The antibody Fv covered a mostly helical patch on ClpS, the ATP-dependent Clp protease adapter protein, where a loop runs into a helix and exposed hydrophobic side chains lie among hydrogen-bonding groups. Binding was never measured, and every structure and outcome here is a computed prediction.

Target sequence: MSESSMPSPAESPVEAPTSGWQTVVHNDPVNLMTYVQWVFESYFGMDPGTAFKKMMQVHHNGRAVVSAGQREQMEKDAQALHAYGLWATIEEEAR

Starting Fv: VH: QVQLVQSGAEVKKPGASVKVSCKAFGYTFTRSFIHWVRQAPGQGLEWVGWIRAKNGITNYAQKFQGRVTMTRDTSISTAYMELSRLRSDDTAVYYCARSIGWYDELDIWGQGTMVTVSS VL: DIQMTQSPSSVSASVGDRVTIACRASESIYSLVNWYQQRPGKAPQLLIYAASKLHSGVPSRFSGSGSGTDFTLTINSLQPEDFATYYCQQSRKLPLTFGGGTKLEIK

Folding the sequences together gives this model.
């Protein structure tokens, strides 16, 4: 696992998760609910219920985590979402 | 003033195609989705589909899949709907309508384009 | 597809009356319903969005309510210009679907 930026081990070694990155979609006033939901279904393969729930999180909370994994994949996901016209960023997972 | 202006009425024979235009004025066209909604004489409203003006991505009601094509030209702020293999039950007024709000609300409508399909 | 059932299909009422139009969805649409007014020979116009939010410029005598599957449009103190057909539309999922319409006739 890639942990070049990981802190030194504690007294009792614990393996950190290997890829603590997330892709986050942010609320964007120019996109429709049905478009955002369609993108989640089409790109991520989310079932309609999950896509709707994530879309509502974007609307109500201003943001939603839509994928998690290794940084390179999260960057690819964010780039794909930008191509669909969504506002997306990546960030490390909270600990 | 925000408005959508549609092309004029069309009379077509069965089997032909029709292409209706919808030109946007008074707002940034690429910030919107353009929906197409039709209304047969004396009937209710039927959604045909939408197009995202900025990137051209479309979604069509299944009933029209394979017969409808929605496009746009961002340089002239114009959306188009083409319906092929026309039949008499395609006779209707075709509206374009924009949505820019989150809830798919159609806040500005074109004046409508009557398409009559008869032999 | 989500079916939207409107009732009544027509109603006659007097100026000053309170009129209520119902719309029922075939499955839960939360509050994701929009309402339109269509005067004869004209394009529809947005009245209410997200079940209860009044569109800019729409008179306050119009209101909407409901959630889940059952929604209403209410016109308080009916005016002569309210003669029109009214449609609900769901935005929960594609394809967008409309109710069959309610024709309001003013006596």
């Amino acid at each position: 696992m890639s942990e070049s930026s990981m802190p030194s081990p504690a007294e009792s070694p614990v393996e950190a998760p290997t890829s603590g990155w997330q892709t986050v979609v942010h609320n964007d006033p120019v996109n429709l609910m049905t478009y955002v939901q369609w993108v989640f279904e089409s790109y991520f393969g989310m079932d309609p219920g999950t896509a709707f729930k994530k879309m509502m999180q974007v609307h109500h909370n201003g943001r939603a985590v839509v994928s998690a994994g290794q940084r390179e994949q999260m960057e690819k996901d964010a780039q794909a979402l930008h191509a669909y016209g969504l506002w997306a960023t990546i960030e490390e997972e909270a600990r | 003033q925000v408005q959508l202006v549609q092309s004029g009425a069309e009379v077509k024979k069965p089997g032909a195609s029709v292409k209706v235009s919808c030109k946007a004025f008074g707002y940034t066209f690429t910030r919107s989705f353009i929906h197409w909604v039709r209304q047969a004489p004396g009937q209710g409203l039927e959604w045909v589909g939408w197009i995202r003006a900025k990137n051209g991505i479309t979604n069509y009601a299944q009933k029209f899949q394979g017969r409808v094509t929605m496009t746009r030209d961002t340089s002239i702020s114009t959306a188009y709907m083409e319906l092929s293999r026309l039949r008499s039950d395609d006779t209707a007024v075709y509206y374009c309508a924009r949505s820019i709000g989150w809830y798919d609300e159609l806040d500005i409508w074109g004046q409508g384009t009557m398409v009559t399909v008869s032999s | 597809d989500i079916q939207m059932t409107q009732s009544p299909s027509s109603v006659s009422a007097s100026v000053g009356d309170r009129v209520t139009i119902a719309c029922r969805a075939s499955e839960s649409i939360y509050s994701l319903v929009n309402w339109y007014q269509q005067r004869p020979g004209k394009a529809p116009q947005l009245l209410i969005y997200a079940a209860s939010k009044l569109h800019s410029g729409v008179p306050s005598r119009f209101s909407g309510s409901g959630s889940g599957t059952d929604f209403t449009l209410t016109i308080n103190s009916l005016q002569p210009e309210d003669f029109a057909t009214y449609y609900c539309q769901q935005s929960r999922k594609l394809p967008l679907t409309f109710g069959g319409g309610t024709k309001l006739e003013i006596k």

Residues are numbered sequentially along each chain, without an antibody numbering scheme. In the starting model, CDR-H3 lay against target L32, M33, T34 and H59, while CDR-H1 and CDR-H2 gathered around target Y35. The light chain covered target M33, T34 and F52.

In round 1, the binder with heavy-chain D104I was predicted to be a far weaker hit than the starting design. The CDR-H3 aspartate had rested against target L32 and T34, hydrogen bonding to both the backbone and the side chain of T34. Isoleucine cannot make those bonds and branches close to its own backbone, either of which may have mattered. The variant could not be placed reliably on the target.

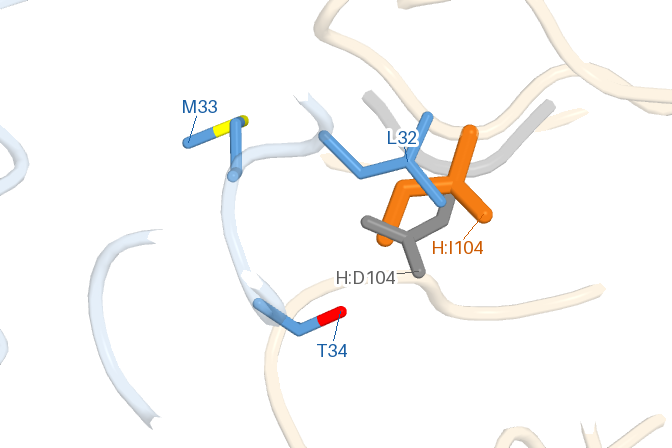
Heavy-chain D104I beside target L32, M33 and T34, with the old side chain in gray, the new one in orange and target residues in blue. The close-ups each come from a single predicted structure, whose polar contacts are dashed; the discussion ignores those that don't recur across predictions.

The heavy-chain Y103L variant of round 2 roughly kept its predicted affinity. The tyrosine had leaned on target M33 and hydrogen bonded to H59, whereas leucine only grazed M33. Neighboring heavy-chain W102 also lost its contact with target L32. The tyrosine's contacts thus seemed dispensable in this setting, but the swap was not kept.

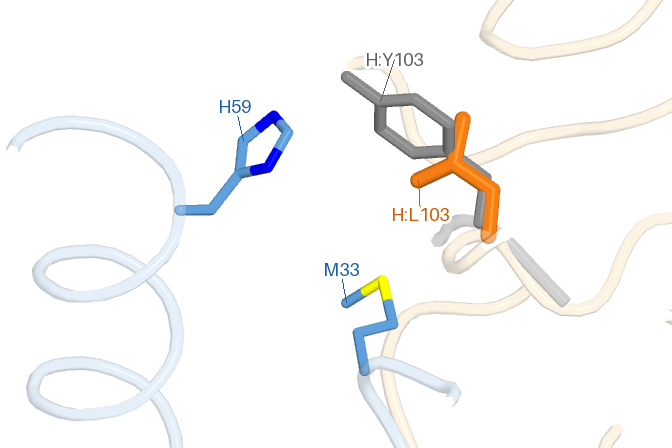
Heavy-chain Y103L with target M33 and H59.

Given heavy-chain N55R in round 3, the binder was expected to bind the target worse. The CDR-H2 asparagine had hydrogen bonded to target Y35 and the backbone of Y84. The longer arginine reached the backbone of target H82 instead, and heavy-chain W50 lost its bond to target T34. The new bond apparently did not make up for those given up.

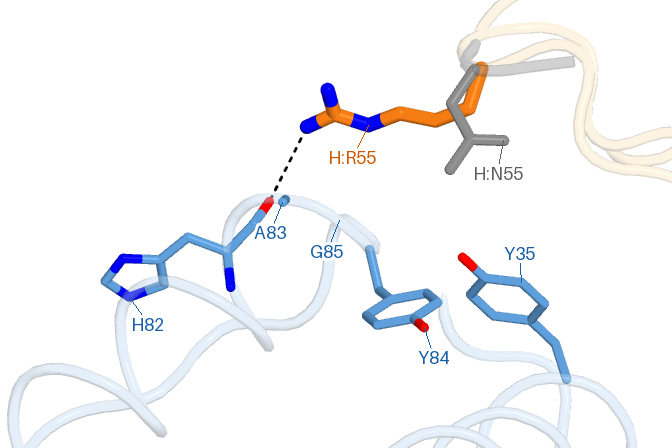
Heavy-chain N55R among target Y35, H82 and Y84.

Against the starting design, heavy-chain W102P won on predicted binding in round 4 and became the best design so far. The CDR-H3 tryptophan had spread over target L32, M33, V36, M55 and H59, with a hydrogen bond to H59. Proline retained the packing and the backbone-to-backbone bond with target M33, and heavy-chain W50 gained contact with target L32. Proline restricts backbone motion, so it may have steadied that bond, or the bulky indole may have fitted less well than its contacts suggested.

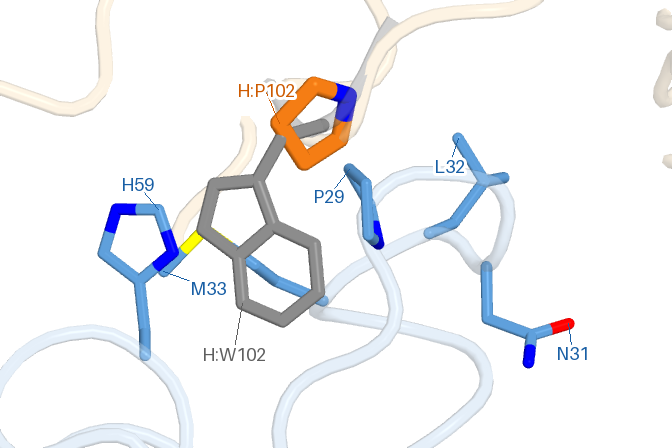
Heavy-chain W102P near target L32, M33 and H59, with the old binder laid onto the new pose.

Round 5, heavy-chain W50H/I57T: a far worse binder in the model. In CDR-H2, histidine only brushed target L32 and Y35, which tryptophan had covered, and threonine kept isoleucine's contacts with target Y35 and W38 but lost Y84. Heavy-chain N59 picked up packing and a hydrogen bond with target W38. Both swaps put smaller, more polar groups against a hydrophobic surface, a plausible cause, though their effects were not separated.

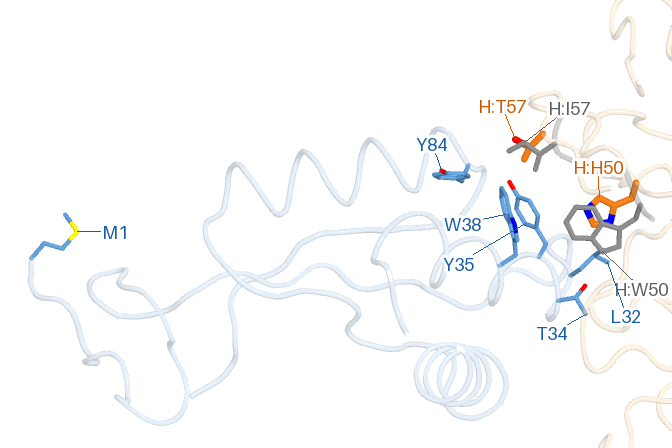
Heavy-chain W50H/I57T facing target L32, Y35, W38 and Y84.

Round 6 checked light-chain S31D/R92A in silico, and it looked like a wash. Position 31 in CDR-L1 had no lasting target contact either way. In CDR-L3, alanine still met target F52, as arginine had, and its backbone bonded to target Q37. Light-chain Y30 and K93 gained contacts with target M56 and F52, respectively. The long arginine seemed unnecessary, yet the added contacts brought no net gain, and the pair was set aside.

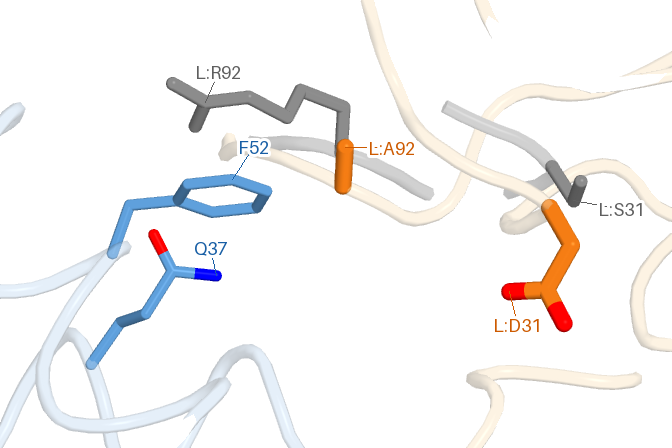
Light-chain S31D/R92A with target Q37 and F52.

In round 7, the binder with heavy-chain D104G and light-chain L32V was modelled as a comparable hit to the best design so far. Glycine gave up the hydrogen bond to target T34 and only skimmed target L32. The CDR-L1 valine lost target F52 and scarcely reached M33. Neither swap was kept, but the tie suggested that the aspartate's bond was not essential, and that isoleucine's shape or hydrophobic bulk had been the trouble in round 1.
####
Every line in the data that holds the string "have" should be copied.

In round 1, the binder with heavy-chain D104I was predicted to be a far weaker hit than the starting design. The CDR-H3 aspartate had rested against target L32 and T34, hydrogen bonding to both the backbone and the side chain of T34. Isoleucine cannot make those bonds and branches close to its own backbone, either of which may have mattered. The variant could not be placed reliably on the target.
Against the starting design, heavy-chain W102P won on predicted binding in round 4 and became the best design so far. The CDR-H3 tryptophan had spread over target L32, M33, V36, M55 and H59, with a hydrogen bond to H59. Proline retained the packing and the backbone-to-backbone bond with target M33, and heavy-chain W50 gained contact with target L32. Proline restricts backbone motion, so it may have steadied that bond, or the bulky indole may have fitted less well than its contacts suggested.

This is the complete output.